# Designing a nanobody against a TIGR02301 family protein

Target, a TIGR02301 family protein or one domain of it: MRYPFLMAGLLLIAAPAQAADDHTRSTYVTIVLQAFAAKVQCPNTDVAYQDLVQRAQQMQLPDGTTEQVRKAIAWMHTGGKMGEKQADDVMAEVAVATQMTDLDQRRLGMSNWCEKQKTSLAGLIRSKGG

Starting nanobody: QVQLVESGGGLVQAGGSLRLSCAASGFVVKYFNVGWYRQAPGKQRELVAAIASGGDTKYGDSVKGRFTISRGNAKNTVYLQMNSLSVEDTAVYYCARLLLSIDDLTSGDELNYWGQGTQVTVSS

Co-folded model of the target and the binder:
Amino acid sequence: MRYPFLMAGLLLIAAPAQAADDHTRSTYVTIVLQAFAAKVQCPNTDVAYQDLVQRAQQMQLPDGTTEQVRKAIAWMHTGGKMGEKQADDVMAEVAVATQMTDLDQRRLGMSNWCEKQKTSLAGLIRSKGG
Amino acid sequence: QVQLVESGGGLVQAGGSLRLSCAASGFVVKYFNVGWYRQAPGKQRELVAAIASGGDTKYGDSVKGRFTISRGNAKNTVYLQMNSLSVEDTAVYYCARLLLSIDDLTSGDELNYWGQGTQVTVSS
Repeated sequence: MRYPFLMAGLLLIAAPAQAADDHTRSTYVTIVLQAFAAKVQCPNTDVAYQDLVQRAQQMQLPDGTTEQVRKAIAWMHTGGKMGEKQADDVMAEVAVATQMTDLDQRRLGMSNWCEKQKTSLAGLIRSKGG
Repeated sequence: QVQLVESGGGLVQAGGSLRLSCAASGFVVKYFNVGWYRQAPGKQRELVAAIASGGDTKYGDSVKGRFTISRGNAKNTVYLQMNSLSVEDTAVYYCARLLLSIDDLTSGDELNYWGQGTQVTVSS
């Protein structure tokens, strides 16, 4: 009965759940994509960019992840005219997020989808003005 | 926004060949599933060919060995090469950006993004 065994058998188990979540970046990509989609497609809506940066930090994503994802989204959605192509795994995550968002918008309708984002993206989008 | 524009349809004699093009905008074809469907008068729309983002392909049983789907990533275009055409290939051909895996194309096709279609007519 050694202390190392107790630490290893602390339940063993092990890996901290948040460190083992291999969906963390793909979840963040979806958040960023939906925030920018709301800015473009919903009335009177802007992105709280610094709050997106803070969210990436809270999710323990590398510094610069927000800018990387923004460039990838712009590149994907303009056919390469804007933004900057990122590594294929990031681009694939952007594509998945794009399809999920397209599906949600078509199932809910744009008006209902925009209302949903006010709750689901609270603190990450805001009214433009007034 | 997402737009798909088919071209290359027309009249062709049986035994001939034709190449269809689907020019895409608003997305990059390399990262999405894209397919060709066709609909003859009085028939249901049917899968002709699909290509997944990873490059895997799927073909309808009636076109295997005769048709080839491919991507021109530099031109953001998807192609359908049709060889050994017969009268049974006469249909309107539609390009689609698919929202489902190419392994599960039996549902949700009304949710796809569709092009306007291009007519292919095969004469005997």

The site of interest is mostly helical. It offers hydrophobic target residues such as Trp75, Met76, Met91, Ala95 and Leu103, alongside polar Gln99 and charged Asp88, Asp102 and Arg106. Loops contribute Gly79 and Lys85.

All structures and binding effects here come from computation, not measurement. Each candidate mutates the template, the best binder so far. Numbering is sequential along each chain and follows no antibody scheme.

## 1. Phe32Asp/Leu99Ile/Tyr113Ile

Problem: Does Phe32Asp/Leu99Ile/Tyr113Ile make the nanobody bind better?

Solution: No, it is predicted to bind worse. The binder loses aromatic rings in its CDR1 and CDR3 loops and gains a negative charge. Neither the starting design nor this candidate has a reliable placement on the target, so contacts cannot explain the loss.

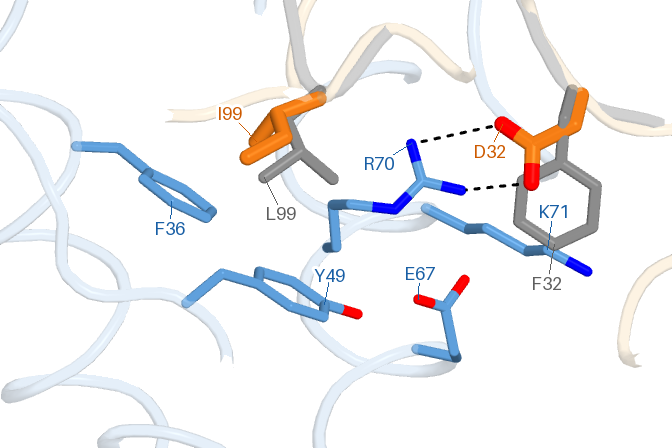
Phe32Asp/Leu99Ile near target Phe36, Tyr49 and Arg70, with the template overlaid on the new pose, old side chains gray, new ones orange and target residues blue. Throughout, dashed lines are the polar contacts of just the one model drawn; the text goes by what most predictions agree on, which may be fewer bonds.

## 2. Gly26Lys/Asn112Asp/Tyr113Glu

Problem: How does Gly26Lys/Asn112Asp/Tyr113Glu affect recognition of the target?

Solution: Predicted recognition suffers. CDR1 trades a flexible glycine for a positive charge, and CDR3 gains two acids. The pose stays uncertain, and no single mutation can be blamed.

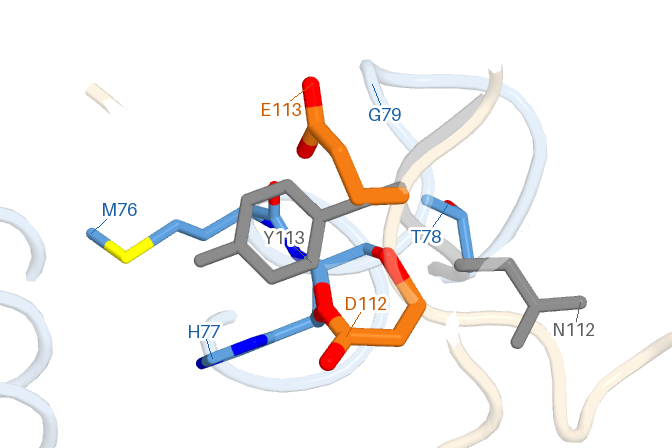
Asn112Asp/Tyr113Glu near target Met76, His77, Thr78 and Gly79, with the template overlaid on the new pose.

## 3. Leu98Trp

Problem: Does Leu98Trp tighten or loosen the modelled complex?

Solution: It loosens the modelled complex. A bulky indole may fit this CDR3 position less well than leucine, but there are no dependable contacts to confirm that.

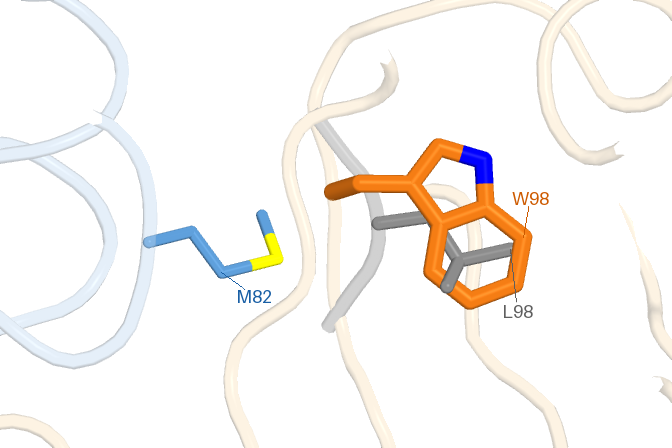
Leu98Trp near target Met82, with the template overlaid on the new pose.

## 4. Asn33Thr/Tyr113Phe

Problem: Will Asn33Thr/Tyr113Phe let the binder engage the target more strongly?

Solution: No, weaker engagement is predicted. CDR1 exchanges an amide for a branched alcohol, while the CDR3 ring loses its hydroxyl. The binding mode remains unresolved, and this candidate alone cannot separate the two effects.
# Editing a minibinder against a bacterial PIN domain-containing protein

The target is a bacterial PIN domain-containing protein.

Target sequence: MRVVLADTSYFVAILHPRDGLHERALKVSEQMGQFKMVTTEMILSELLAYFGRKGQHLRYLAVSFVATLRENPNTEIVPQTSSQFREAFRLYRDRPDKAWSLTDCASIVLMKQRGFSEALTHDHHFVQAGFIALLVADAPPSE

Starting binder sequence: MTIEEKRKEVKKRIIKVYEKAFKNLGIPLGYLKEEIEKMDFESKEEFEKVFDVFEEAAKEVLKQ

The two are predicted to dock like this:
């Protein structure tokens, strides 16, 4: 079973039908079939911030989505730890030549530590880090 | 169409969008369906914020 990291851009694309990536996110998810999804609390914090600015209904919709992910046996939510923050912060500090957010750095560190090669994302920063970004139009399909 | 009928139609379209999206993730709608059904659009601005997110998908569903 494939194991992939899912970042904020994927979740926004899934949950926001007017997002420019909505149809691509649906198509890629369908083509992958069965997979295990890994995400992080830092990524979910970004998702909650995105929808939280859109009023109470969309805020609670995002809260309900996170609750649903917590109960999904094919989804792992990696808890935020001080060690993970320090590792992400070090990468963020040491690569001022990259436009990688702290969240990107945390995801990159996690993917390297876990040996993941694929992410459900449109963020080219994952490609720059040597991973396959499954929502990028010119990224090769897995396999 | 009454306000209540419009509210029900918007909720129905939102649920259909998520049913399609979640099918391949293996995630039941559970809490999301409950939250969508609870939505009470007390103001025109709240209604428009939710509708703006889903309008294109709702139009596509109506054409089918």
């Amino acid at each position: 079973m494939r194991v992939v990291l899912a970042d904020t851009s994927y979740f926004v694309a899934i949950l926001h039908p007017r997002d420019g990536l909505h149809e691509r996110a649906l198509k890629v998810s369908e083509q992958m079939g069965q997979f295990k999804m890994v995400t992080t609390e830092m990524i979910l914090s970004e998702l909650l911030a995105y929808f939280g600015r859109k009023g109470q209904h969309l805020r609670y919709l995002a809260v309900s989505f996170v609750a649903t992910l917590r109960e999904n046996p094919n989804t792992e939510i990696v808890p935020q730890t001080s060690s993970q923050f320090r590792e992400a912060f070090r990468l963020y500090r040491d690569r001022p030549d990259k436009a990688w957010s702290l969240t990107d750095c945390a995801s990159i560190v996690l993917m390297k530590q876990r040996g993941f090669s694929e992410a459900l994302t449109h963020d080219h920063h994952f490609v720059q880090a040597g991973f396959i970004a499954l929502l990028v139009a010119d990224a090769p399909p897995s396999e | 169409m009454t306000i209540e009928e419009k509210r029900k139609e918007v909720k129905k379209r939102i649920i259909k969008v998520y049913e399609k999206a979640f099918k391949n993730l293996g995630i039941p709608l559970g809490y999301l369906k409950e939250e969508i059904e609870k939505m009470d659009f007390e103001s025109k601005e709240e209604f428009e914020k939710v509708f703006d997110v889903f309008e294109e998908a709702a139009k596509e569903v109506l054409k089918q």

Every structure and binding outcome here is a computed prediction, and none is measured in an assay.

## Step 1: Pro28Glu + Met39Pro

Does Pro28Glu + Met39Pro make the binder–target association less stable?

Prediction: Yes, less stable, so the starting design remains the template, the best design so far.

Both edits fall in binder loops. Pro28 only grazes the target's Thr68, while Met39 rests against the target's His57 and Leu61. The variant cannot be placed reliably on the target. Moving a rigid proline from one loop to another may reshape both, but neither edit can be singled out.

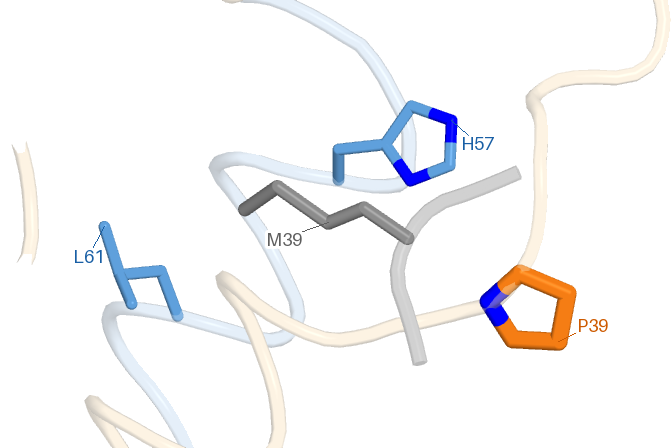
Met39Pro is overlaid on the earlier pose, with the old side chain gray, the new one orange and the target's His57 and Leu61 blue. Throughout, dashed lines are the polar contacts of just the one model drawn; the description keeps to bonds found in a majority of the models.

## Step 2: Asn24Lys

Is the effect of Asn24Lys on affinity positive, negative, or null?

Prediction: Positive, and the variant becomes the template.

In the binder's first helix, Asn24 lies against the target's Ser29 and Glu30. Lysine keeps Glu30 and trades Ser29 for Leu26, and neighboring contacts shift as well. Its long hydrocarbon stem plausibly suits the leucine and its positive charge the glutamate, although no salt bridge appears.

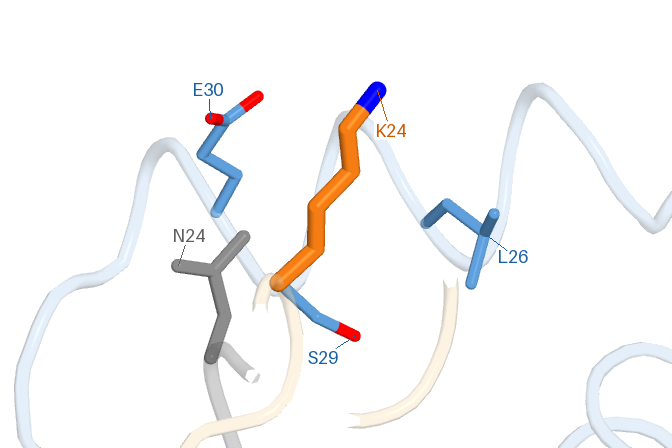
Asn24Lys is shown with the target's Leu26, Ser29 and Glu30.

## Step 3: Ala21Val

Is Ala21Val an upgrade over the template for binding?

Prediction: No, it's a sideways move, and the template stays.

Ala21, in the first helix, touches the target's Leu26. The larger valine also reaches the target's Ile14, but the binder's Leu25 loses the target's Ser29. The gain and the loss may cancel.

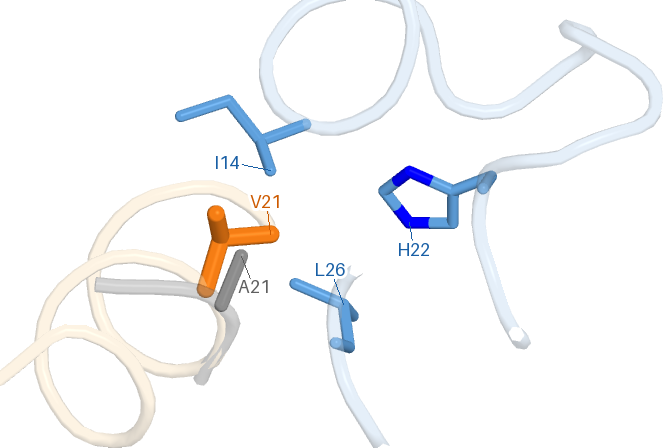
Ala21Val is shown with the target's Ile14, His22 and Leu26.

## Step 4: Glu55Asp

○ ○ ○ ○

Problem to work on. Could you return exactly the stretch of the data above that starts at the line with "Is the effect" and ends at the line with "Prediction: Positive, and", both lines included?

Solved problem.
Is the effect of Asn24Lys on affinity positive, negative, or null?

Prediction: Positive, and the variant becomes the template.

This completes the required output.